Early Australians alive during the last Ice Age likely had to deal with a giant killer lizard, though researchers could not pinpoint exactly what it was.
According to Discovery News, scientists at the University of Queensland (UQ) detailed a tiny bone called the osteoderm. Measuring about one centimeter, the bone helped put together a picture of what the fearsome lizard looked like.
The researchers published their study in the journal Quaternary Science Reviews.
"Our jaws dropped when we found a tiny fossil from a giant lizard during a two meter deep excavation in one of the Capricorn Caves, near Rockhampton," Gilbert Price, a paleontologist at UQ, said in a press release. "The one-centimeter bone, an osteoderm, came from under the lizard's skin and is the youngest record of a giant lizard on the entire continent."

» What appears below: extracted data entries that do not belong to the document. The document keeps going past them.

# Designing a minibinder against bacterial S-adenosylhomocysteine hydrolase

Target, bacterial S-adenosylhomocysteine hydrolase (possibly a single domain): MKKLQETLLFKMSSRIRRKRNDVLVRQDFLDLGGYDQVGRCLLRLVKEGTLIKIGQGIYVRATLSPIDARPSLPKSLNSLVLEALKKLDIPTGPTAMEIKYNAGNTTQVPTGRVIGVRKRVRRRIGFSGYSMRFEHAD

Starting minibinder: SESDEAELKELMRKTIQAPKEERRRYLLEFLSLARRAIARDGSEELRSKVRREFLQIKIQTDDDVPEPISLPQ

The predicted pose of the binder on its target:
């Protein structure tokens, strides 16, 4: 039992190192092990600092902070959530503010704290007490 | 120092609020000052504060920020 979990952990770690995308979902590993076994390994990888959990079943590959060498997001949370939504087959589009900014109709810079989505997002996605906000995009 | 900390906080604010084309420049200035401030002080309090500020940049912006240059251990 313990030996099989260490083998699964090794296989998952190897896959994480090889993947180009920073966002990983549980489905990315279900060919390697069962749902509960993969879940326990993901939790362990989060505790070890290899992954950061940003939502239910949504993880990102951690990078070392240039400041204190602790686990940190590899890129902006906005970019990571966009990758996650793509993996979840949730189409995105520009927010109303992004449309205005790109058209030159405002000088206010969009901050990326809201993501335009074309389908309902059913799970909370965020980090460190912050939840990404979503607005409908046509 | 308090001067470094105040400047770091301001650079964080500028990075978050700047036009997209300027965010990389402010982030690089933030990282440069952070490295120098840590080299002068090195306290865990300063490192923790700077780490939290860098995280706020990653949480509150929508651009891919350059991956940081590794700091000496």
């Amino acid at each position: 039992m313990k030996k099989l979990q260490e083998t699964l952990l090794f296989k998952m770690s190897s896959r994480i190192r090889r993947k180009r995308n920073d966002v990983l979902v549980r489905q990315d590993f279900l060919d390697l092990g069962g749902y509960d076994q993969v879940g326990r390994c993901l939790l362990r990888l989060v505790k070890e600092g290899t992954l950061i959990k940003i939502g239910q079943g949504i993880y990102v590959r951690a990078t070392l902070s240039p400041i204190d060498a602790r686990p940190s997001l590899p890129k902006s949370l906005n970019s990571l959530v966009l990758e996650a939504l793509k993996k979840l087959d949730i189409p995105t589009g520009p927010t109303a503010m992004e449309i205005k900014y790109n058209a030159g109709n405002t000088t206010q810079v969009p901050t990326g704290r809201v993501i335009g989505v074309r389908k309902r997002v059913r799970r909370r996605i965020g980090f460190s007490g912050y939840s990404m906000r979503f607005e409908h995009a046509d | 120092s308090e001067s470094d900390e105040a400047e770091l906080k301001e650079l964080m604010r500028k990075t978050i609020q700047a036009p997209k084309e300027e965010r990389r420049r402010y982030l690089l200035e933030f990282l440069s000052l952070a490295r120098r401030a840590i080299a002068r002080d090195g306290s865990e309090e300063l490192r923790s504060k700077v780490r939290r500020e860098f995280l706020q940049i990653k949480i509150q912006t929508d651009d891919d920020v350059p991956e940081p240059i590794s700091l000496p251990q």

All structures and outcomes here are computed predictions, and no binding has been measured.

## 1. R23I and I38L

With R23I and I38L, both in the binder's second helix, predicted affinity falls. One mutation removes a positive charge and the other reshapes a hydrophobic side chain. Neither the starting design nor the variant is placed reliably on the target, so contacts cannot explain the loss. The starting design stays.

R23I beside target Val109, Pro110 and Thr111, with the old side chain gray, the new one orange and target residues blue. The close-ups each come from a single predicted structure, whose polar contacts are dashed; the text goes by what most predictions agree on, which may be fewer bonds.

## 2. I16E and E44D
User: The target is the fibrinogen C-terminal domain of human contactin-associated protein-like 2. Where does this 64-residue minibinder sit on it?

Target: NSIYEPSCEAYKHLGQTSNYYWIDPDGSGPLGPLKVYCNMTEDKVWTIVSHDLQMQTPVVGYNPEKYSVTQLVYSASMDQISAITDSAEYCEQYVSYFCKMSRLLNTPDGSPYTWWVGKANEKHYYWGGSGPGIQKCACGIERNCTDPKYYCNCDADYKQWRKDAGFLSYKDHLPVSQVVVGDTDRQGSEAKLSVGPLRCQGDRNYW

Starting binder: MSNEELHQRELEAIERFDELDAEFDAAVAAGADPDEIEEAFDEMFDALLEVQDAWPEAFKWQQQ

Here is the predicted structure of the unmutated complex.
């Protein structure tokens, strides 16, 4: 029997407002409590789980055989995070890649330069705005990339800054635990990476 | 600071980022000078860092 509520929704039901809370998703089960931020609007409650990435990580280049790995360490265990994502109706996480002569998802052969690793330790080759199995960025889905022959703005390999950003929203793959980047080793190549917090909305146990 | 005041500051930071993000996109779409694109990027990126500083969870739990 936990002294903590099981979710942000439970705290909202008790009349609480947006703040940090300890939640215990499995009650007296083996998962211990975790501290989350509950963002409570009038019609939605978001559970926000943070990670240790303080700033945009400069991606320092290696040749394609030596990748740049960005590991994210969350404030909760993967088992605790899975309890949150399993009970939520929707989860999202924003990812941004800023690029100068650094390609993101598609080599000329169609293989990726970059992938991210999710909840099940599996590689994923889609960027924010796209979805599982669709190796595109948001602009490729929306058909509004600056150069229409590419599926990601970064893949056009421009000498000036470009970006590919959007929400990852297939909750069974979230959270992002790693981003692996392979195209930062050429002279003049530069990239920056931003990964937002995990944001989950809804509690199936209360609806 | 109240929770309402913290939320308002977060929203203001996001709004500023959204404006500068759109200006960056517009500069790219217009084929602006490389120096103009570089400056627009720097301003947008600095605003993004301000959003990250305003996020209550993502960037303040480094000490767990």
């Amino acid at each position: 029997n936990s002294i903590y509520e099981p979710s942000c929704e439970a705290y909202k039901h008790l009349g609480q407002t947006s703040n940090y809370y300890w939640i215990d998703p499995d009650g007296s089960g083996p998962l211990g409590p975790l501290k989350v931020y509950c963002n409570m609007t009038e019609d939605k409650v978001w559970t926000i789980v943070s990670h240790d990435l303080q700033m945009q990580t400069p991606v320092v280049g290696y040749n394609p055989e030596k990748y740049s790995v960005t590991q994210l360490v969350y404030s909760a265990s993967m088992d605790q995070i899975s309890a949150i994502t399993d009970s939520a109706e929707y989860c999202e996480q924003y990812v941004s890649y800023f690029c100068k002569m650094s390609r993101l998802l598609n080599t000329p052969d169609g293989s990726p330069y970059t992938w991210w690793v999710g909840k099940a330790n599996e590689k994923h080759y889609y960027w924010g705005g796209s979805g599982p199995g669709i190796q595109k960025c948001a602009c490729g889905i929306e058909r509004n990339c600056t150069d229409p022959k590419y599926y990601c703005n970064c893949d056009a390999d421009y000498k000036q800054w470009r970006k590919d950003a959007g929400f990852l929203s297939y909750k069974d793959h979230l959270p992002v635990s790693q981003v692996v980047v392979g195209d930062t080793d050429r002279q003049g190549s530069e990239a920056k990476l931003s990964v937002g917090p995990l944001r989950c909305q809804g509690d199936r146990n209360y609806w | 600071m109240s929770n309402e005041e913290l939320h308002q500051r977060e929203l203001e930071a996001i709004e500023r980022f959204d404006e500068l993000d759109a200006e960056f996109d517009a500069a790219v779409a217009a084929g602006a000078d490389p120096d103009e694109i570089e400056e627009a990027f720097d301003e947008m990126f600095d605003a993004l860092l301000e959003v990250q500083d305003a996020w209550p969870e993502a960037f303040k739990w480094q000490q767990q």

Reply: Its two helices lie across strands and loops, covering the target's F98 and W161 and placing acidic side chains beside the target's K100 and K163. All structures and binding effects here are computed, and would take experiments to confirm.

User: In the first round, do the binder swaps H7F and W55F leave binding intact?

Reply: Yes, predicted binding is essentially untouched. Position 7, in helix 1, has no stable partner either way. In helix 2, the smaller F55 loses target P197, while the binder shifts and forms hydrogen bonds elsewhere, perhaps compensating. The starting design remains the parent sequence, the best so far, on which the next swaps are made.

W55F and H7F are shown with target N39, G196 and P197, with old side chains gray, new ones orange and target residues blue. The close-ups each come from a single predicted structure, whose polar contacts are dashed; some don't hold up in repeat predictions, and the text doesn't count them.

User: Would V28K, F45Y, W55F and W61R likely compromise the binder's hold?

But the researchers could not determine what kind of lizard this beast was, but they do believe humans could have contributed to its demise.
"We can't tell if the bone is from a Komodo dragon - which once roamed Australia - or an even bigger species like the extinct Megalania monitor lizard, which weighed about 500kg and grew up to six meters long," Price said. "The find is pretty significant, especially for the timeframe that it dates.
"It's been long-debated whether or not humans or climate change knocked off the giant lizards, alongside the rest of the megafauna.
"Humans can only now be considered as potential drivers of their extinction."